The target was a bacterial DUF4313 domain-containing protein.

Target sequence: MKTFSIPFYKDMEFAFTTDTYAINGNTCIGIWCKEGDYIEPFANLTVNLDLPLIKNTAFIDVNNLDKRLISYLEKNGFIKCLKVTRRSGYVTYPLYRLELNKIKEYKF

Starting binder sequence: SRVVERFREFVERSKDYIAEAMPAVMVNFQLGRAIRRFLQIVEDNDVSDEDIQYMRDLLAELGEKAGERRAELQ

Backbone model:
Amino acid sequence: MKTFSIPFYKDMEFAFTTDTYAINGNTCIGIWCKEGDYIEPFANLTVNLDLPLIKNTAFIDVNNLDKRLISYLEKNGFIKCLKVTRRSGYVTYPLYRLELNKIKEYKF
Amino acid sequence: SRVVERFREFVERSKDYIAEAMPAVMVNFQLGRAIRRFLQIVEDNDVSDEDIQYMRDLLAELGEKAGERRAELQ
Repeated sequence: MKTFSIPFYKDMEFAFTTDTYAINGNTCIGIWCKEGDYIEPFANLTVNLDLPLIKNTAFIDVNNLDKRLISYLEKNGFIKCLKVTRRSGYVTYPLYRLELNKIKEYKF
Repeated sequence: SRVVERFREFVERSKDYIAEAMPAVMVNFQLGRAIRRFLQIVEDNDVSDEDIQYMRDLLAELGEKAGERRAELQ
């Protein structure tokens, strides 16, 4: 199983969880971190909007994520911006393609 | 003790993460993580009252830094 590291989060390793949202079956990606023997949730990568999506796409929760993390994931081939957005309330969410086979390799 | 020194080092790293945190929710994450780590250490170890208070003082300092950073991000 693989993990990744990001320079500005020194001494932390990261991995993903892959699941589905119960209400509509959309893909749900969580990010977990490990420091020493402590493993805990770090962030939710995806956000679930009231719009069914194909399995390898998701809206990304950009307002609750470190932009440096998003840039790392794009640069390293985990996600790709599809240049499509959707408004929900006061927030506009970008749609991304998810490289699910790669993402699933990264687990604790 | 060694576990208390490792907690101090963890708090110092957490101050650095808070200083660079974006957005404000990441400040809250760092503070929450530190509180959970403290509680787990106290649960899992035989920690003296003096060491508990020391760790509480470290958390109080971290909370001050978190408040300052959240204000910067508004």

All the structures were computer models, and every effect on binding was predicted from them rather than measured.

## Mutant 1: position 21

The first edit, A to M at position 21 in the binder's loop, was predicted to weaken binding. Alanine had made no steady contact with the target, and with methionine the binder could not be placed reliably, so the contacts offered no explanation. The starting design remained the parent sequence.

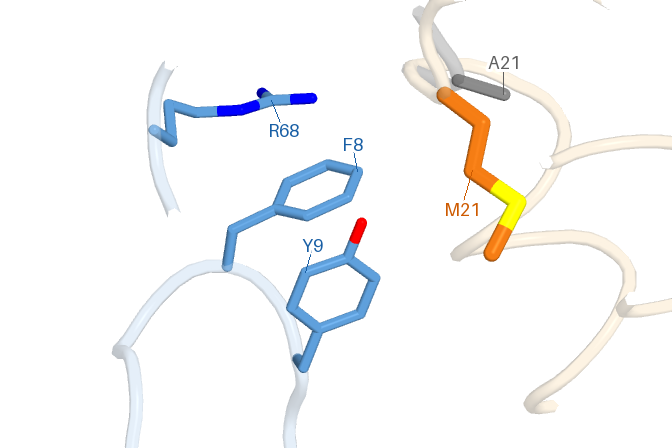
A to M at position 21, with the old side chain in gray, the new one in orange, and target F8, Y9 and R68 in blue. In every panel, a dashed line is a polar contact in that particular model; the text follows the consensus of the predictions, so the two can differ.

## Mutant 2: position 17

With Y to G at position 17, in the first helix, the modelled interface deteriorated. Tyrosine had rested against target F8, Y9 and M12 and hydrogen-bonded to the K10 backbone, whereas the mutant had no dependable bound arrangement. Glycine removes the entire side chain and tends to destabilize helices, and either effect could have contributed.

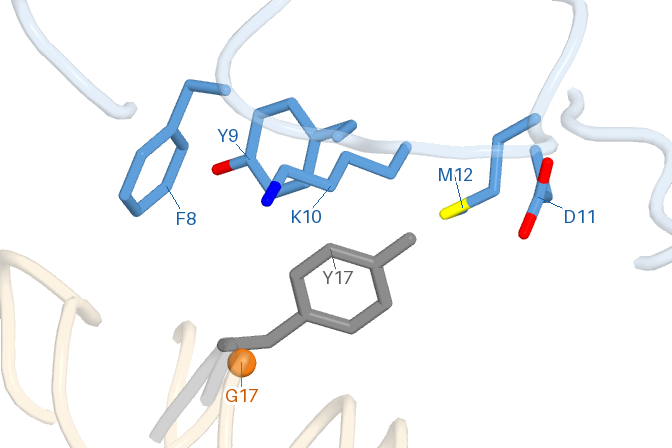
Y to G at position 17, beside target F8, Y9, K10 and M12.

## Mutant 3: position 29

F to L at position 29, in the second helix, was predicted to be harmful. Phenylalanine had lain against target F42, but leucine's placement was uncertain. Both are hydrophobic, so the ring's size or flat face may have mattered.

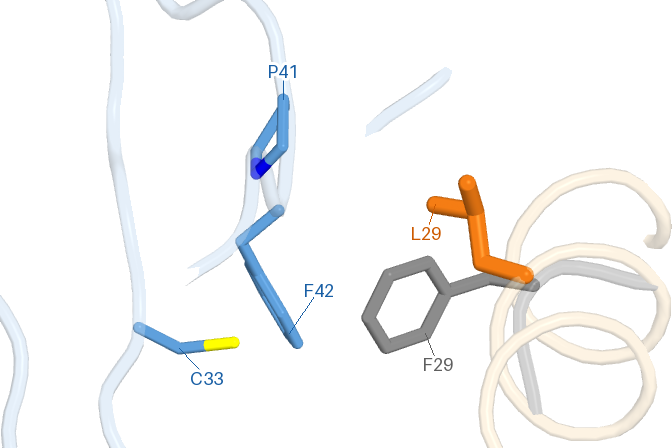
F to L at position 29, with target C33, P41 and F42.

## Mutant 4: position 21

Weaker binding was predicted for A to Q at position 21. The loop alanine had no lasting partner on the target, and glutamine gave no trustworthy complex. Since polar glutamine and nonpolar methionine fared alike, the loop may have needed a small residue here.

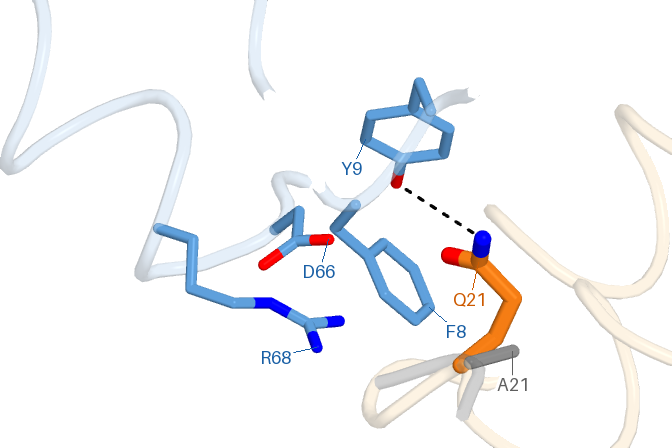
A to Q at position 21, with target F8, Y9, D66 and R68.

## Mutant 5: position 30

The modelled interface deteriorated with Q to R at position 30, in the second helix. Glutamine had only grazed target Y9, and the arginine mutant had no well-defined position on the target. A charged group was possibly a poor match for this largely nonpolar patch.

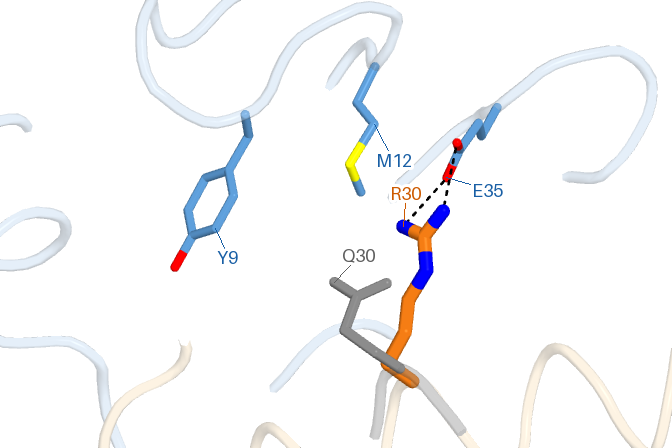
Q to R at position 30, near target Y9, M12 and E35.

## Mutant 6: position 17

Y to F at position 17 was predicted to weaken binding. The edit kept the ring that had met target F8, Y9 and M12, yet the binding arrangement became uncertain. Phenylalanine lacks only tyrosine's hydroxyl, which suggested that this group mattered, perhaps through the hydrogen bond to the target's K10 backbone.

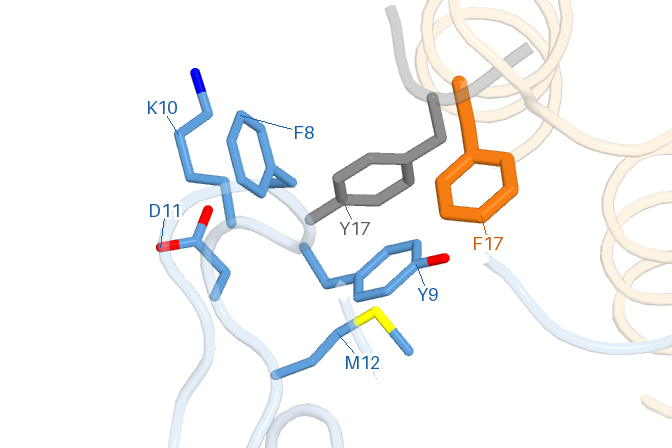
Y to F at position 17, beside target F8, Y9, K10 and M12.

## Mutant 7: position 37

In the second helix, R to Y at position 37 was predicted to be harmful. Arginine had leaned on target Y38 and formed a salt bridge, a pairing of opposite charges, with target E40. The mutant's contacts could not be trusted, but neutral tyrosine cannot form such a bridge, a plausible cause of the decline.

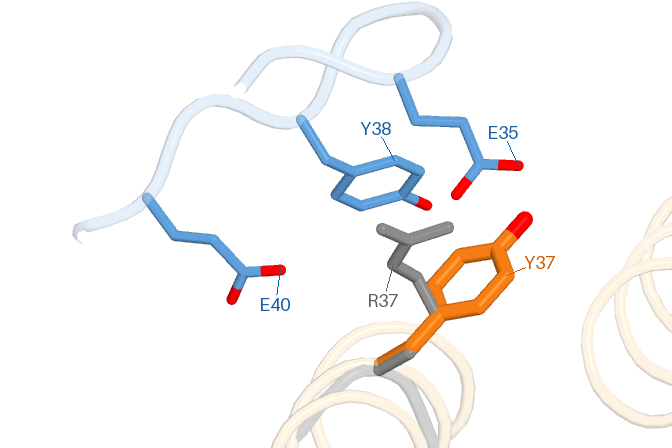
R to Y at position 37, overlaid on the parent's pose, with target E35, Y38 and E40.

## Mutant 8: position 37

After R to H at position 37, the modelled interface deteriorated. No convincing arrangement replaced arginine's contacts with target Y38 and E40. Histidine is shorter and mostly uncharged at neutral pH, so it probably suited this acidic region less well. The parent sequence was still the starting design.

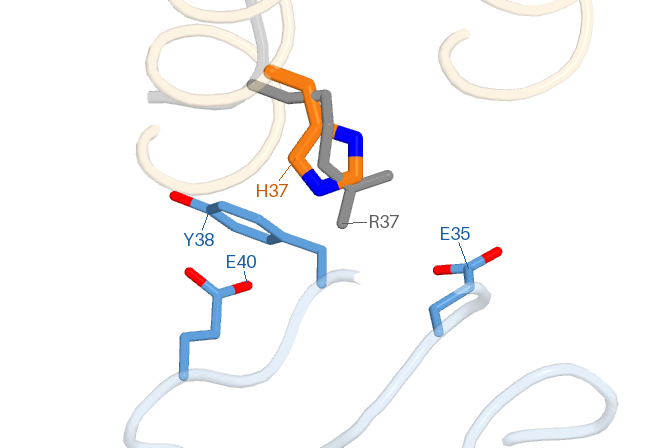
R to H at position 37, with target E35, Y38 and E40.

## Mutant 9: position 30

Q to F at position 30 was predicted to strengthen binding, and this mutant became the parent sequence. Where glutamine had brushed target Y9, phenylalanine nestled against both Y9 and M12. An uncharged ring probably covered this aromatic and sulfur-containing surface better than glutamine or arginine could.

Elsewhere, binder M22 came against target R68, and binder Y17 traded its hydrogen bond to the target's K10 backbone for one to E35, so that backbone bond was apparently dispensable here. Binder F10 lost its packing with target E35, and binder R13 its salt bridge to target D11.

- [Exercise brief]:
Take the material above from the line containing "After R to H" up to and including the line containing "## Mutant 9: position 30" and retype it exactly, without any pictures.

- [Task answer]:
After R to H at position 37, the modelled interface deteriorated. No convincing arrangement replaced arginine's contacts with target Y38 and E40. Histidine is shorter and mostly uncharged at neutral pH, so it probably suited this acidic region less well. The parent sequence was still the starting design.

R to H at position 37, with target E35, Y38 and E40.

## Mutant 9: position 30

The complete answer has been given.